In Israel, Prime Minister Benjamin Netanyahu — who yesterday underwent “successful” surgery to treat a hernia — has once again become the object of the ire of tens of thousands of protesters who took part in massive demonstrations over the weekend. Participants demanded his resignation and an agreement to release the hostages of Hamas’ military arm.

Police used pressurized water pumps to push back the protesters, who were chanting “elections!”, that the prime minister “must go”, demanding “bring them (the hostages) back now!” and among others gathered in front of the Knesset, in Jerusalem, where incidents broke out.

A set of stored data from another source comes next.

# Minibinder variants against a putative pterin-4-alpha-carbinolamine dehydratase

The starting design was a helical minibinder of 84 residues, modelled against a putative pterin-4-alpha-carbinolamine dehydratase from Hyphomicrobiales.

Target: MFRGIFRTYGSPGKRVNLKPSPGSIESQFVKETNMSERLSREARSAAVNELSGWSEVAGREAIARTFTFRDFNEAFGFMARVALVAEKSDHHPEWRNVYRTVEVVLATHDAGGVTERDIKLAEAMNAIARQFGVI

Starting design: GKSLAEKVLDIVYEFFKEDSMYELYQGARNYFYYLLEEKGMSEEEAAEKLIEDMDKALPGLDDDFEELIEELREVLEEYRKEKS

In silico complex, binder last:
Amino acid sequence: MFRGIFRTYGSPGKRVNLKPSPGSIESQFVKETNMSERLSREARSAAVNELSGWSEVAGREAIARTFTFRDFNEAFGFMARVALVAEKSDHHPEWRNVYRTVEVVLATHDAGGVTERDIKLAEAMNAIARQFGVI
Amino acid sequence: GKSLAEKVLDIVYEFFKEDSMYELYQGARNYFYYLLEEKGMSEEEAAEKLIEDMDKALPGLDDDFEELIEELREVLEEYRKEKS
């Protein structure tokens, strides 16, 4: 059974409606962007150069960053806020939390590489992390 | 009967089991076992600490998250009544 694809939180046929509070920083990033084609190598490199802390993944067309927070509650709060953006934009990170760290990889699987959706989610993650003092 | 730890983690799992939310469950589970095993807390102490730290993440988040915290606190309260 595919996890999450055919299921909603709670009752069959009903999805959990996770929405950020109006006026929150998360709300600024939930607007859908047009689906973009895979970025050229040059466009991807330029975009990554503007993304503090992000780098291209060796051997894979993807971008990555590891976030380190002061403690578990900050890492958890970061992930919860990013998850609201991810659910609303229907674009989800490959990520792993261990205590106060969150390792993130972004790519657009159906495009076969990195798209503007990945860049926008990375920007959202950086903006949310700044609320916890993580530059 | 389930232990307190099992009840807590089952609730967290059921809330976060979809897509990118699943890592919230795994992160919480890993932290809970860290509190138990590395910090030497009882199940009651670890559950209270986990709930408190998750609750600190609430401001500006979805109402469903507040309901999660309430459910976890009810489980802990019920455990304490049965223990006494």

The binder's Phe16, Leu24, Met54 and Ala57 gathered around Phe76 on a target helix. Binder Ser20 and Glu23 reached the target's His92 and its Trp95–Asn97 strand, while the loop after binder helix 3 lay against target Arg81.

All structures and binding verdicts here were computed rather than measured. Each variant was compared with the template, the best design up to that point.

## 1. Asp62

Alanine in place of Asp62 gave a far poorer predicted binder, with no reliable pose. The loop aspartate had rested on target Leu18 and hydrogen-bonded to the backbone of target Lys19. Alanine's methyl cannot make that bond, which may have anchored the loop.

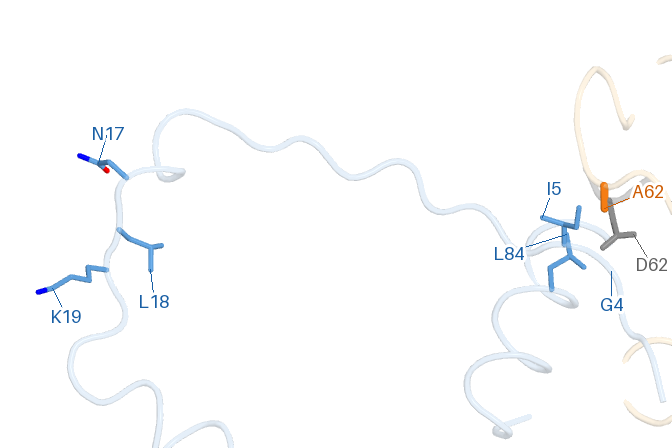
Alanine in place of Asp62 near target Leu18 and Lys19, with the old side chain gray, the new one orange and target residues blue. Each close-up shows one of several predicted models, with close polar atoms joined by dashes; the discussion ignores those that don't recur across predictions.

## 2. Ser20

“People are angry, they are tired (…) They blame Bibi (including Mr. Netanyahu) and his government, who say they are not to blame for anything,” said Dana, 44, from Tel Aviv, who went to Jerusalem to protest.

The possibility of a deal with Hamas seems to remain remote, despite calls from international organizations, which do not cease to warn that the vast majority of the 2.4 million inhabitants of the Gaza Strip are at risk of starvation.

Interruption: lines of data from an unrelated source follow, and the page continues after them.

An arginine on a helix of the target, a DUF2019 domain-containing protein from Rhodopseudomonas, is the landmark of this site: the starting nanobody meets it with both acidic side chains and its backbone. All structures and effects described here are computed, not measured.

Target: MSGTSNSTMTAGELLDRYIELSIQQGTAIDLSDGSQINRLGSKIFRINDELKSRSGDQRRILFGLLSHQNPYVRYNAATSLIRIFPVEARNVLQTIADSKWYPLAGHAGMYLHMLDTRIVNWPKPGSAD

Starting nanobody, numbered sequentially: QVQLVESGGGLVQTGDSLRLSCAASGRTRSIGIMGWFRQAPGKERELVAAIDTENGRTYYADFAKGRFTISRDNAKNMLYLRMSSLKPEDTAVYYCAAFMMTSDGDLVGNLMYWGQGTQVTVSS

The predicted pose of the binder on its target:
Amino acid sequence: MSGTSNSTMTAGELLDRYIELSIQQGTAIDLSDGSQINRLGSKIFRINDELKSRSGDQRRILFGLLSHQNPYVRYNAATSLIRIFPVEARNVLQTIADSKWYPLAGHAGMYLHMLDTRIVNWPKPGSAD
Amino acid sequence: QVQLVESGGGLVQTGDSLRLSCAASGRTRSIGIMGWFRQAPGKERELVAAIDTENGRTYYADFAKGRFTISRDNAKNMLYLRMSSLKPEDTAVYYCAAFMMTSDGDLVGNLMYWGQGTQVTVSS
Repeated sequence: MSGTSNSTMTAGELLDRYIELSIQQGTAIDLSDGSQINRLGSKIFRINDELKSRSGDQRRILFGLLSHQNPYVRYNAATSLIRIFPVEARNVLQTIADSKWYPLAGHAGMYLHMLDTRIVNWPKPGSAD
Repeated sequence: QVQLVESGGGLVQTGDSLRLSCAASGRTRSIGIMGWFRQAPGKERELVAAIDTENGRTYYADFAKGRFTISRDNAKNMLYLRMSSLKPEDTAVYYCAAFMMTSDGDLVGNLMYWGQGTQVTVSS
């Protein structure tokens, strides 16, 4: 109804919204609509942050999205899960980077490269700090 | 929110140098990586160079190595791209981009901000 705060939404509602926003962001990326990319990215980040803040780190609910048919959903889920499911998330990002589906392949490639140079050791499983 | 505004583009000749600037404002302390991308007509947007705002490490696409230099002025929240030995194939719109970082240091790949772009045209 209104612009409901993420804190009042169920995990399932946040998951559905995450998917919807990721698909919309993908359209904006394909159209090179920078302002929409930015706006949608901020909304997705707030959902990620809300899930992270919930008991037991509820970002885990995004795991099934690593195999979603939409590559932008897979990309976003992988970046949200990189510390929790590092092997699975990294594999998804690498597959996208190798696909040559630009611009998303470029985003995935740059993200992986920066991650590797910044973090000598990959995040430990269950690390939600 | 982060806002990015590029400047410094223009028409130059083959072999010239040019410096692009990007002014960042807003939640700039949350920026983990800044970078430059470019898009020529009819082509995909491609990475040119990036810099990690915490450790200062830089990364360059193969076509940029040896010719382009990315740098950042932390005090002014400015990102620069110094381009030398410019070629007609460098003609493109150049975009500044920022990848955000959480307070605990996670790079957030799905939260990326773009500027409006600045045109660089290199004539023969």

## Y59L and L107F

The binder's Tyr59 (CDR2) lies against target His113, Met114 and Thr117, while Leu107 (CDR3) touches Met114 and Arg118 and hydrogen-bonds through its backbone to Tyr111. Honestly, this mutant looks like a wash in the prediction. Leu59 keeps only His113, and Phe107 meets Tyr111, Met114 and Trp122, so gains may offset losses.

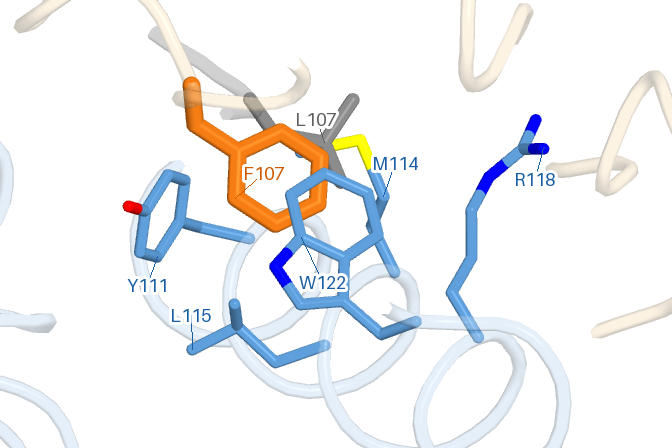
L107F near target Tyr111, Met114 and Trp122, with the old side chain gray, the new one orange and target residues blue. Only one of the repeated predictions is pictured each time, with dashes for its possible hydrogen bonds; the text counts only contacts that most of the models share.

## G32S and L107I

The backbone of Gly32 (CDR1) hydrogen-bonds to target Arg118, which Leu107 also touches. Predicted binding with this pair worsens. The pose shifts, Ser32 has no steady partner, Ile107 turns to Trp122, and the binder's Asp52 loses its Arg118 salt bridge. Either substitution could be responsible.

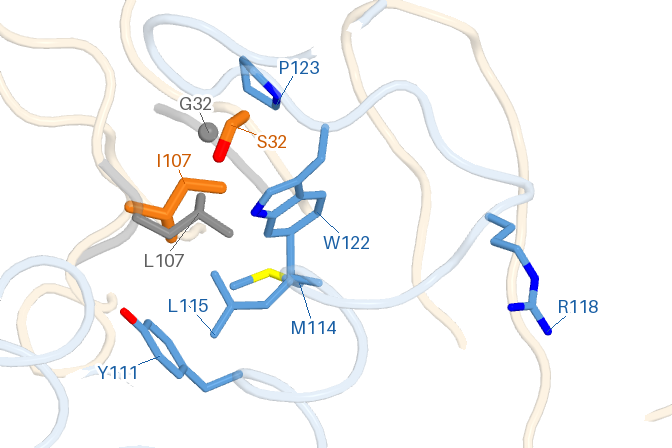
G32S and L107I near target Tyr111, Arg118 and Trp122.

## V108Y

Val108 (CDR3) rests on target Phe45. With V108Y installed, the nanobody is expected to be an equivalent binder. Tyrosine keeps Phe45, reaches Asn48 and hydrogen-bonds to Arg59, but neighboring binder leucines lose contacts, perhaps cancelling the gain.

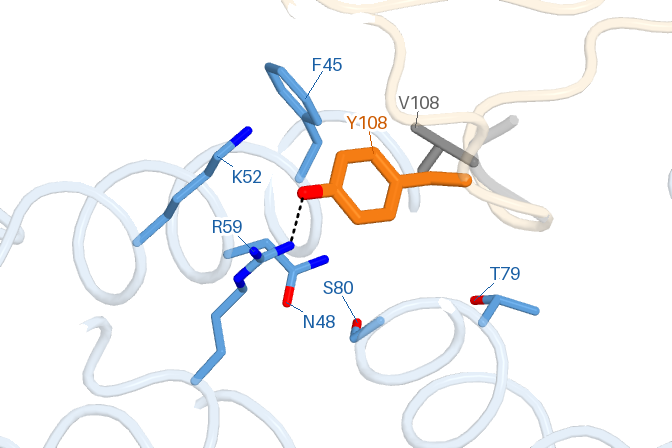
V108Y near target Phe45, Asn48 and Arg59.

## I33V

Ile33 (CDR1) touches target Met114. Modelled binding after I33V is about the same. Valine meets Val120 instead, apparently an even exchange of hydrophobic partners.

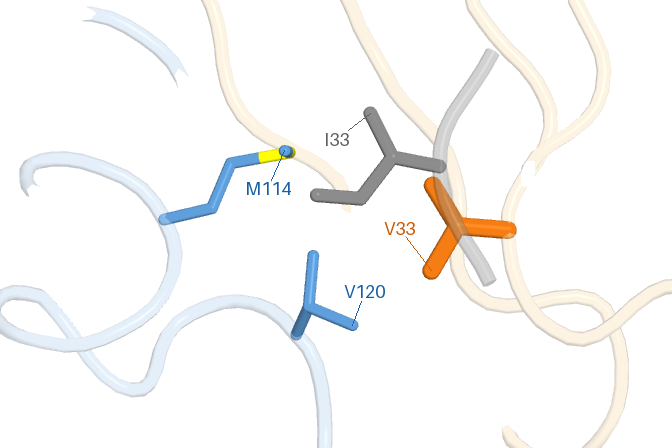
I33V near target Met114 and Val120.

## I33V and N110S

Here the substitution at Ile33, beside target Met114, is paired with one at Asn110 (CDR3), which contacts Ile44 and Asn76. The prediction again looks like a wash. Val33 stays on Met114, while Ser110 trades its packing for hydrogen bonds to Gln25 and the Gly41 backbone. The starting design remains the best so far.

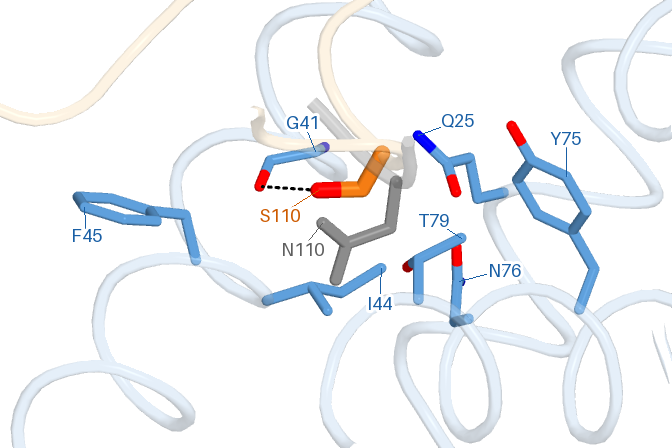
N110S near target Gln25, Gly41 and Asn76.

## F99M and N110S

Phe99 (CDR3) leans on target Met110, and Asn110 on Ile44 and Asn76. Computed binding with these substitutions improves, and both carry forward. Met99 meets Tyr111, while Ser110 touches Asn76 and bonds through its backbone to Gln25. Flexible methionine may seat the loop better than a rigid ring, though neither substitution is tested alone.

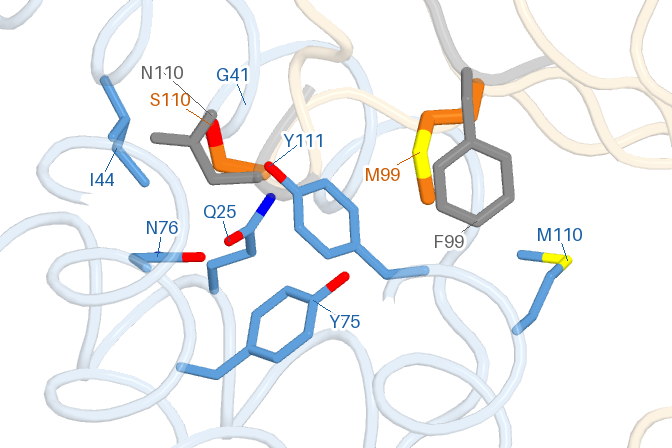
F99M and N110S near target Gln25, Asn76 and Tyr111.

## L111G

“There is no question yet of a new round of negotiations,” Hamas official Osama Hamdan said yesterday.

In recent months, indirect negotiations have been taking place, through international mediators—Qatar, Egypt, the US—either in Doha or in Cairo.

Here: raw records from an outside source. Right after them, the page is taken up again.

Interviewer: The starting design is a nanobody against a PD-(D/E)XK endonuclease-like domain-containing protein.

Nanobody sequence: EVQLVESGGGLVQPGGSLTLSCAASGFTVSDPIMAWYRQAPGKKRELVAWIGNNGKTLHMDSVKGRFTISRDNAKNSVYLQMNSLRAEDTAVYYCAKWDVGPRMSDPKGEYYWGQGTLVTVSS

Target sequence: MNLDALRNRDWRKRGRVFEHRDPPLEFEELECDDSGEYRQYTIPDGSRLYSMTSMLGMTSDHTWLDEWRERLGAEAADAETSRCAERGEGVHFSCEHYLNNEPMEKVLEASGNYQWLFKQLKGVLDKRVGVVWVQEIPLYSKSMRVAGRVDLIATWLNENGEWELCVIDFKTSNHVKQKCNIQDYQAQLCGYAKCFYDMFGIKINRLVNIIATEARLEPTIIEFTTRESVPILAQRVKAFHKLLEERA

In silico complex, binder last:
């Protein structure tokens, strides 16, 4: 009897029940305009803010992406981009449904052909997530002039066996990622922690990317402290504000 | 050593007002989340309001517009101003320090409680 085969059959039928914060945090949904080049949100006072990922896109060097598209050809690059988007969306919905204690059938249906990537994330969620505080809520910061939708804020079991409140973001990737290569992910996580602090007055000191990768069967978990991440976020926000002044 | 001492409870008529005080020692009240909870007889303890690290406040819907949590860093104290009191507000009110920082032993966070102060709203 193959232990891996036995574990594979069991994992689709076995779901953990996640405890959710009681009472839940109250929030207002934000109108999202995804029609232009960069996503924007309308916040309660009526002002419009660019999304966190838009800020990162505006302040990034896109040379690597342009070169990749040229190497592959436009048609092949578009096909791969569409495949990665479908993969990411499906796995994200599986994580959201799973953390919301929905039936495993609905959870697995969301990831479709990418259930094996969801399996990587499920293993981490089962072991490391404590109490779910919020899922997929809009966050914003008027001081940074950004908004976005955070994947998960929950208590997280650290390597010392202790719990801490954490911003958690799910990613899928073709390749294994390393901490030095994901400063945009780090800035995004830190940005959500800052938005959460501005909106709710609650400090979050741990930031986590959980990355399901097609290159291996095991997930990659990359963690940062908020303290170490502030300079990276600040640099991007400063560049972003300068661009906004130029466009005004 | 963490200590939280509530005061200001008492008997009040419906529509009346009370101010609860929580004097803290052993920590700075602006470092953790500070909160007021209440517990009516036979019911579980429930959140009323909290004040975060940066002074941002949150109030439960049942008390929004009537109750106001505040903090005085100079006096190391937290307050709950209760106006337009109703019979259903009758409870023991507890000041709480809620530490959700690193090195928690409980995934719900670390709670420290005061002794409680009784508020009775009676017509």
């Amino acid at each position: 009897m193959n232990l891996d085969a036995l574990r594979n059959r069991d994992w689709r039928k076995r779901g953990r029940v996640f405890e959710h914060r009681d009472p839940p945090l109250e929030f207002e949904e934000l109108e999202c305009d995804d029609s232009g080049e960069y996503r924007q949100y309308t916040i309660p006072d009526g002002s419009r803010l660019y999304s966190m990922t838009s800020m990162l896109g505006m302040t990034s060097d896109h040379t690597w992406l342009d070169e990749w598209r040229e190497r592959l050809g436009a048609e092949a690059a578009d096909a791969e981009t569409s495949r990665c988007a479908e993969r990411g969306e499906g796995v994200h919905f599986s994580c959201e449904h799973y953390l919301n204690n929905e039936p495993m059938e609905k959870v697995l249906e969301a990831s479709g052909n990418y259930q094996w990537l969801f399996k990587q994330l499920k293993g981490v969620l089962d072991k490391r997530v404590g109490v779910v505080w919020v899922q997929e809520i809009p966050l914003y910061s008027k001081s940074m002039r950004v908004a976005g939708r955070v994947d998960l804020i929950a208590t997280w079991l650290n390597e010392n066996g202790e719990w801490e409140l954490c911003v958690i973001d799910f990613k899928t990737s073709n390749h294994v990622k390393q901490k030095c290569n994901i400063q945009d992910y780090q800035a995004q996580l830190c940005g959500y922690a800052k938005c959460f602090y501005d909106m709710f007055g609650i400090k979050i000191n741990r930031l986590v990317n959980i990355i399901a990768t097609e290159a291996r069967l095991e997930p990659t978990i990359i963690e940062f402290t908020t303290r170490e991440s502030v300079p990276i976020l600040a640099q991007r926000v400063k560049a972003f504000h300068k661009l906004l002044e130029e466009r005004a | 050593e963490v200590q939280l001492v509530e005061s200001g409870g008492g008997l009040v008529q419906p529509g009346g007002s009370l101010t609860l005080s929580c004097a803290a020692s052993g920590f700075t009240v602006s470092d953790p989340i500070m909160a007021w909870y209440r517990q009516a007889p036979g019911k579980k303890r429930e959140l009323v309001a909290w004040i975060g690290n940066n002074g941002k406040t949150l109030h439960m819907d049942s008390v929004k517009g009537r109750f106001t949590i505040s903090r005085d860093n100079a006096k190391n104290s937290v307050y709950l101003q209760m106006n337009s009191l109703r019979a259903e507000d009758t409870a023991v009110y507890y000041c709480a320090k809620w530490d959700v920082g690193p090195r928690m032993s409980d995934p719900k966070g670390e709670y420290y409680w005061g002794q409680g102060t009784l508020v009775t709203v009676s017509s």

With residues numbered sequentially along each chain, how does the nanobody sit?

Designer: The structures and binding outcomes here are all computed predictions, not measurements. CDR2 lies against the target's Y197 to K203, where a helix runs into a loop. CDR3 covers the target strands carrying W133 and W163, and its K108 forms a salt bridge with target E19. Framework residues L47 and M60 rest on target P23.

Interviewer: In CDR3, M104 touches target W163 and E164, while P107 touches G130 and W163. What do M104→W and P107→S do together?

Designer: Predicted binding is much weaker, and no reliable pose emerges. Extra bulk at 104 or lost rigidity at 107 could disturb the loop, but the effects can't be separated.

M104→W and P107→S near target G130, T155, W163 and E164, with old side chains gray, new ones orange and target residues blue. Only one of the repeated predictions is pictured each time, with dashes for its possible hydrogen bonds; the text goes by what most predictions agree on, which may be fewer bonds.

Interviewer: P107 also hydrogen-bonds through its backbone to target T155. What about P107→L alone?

Mr. Netanyahu yesterday accused Hamas of “hardening” its position in the ceasefire negotiations, while his government, according to him, “shows flexibility.”

In the central part of the country, near Ashdod, three young men were seriously injured when they were attacked with a knife yesterday, a first aid service announced.

Police confirmed that a “terrorist”, using “two knives”, attacked and “stabbed three people” before he was “neutralized” by local police officers. He did not specify whether he was killed.

A police spokesman told AFP the suspect was “19 years old” from Dura, near Hebron, in the occupied West Bank.